In April 2018, less than a year after he partnered with the welfare-funded Families First program, the Dupree foundation purchased a five-bedroom, 4,114-square-foot residence in Flora. The county assessed the value of the property at approximately $395,000 for tax purposes while the foundation’s initial mortgage on the property totaled $64,000. One widely used real-estate site, Zillow, estimates the property’s value at nearly $900,000.
The same day, one of the Families First nonprofits, Mississippi Community Education Center, entered a six-year lease agreement to rent the ranch for $9,500. The rental payments were assigned to the bank as collateral for the loan; the agreement essentially promised to pay the mortgage for its term.

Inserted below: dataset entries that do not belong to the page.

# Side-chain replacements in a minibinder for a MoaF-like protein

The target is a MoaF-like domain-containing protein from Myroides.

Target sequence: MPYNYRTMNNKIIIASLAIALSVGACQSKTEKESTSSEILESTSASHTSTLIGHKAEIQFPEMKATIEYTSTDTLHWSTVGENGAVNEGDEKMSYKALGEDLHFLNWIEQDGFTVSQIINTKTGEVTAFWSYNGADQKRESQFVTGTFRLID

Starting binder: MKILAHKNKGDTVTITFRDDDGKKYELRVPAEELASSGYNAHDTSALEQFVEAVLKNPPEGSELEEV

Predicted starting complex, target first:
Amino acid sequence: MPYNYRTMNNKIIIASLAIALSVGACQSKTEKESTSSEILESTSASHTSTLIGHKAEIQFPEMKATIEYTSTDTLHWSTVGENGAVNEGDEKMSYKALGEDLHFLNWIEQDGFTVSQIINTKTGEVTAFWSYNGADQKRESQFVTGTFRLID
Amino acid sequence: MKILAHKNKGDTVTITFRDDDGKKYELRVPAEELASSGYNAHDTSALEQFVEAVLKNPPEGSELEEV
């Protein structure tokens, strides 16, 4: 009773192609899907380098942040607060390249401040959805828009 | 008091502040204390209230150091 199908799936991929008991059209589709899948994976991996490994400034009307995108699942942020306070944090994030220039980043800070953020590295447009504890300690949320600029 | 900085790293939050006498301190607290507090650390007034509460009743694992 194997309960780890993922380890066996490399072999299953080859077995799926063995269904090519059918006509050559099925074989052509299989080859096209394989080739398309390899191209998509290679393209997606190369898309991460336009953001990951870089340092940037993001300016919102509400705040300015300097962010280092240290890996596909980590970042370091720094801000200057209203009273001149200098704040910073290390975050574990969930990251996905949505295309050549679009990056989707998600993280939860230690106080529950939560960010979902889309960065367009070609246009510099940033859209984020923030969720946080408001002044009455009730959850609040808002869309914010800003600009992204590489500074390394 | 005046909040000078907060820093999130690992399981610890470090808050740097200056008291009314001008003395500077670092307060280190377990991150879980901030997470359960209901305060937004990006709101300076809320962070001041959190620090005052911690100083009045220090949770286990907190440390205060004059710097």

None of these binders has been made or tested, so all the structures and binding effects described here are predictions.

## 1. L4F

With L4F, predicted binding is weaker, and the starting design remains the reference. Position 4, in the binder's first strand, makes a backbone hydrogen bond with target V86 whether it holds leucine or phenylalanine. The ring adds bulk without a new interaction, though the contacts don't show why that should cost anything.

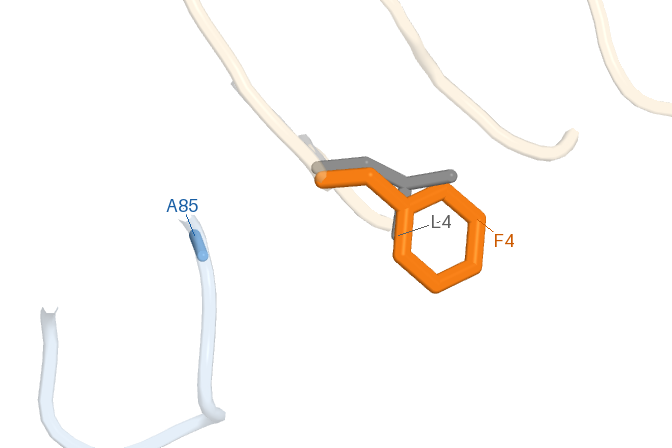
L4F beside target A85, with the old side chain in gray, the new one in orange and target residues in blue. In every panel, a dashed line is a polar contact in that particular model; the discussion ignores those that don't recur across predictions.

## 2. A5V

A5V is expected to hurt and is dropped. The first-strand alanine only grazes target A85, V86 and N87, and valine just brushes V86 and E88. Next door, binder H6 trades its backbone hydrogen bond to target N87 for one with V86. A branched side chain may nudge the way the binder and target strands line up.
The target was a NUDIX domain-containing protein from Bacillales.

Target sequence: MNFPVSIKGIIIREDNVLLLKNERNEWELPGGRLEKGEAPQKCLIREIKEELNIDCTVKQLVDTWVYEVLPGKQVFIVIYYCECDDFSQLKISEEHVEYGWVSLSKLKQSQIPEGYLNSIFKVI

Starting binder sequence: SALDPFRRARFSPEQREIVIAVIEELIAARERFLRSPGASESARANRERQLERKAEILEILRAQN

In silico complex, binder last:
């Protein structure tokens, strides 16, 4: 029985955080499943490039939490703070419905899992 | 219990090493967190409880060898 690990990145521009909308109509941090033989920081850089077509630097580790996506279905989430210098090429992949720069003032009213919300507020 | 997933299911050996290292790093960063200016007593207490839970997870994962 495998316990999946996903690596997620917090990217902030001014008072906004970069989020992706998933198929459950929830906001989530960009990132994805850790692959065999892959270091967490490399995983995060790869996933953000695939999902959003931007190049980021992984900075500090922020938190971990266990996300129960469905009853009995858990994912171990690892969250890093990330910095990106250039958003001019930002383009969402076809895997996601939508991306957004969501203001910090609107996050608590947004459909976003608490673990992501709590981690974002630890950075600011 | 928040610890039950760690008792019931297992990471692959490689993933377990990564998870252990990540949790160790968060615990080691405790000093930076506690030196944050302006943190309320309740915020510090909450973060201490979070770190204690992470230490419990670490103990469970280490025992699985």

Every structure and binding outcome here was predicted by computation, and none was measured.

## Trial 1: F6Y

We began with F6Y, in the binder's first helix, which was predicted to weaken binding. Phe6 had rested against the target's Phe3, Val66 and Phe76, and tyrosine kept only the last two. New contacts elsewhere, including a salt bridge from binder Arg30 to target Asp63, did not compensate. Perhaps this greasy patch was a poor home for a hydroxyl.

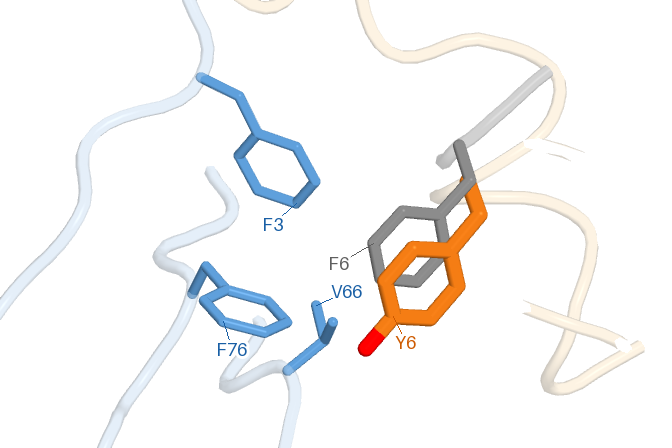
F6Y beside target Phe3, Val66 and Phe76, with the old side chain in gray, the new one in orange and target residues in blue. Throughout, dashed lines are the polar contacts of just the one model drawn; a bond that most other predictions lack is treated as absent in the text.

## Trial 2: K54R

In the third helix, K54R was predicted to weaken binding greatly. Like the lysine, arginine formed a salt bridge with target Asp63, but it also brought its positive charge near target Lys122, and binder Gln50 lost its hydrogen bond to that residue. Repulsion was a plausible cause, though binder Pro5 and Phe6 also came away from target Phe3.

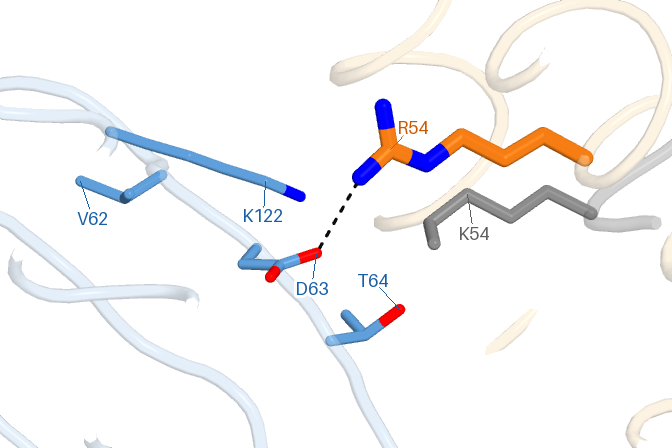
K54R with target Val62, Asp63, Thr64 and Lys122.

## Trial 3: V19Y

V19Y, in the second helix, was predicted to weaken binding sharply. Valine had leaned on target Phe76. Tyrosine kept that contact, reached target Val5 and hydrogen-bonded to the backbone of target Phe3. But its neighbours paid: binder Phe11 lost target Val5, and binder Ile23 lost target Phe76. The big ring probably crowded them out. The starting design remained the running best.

Dupree also earned at least $100,000 from the nonprofit as an employee on payroll.
The nonprofit, Mississippi Community Education Center, founded by prominent private education contractor Nancy New, is at the center of sprawling public embezzlement allegations that rocked the state welfare department in early February.
Dupree was just one of a number of former athletes the nonprofit used welfare funds to benefit.
“I think it’s obvious to everyone following this case that some key individuals at DHS and some of the grantees simply didn’t care about the rules around spending welfare money. They were treating this money like it was their own slush fund,” State Auditor Shad White, who investigated the scheme, told Mississippi Today. “This is not to say every recipient of funds knew they were receiving welfare money. Some probably did not know. But the people handing out the money did know.”
Agents from White’s office arrested New, her son Zach New, John Davis, the former head of the Mississippi Department of Human Services, and three others in early February as part of what it called the largest public embezzlement scheme in state history.
The News are accused of stealing millions of federal dollars intended to serve the poor and all six have pleaded not guilty. The arrests did not involve Dupree or his foundation.
White said he was aware of the Dupree property but could not comment further because the investigation, which now involves the FBI, is ongoing.
The Marcus Dupree Foundation, which has no website, no profile on nonprofit databases and virtually no internet footprint besides its affiliation with Families First for Mississippi, owns a 15-acre property in Flora’s gated community called The Highlands.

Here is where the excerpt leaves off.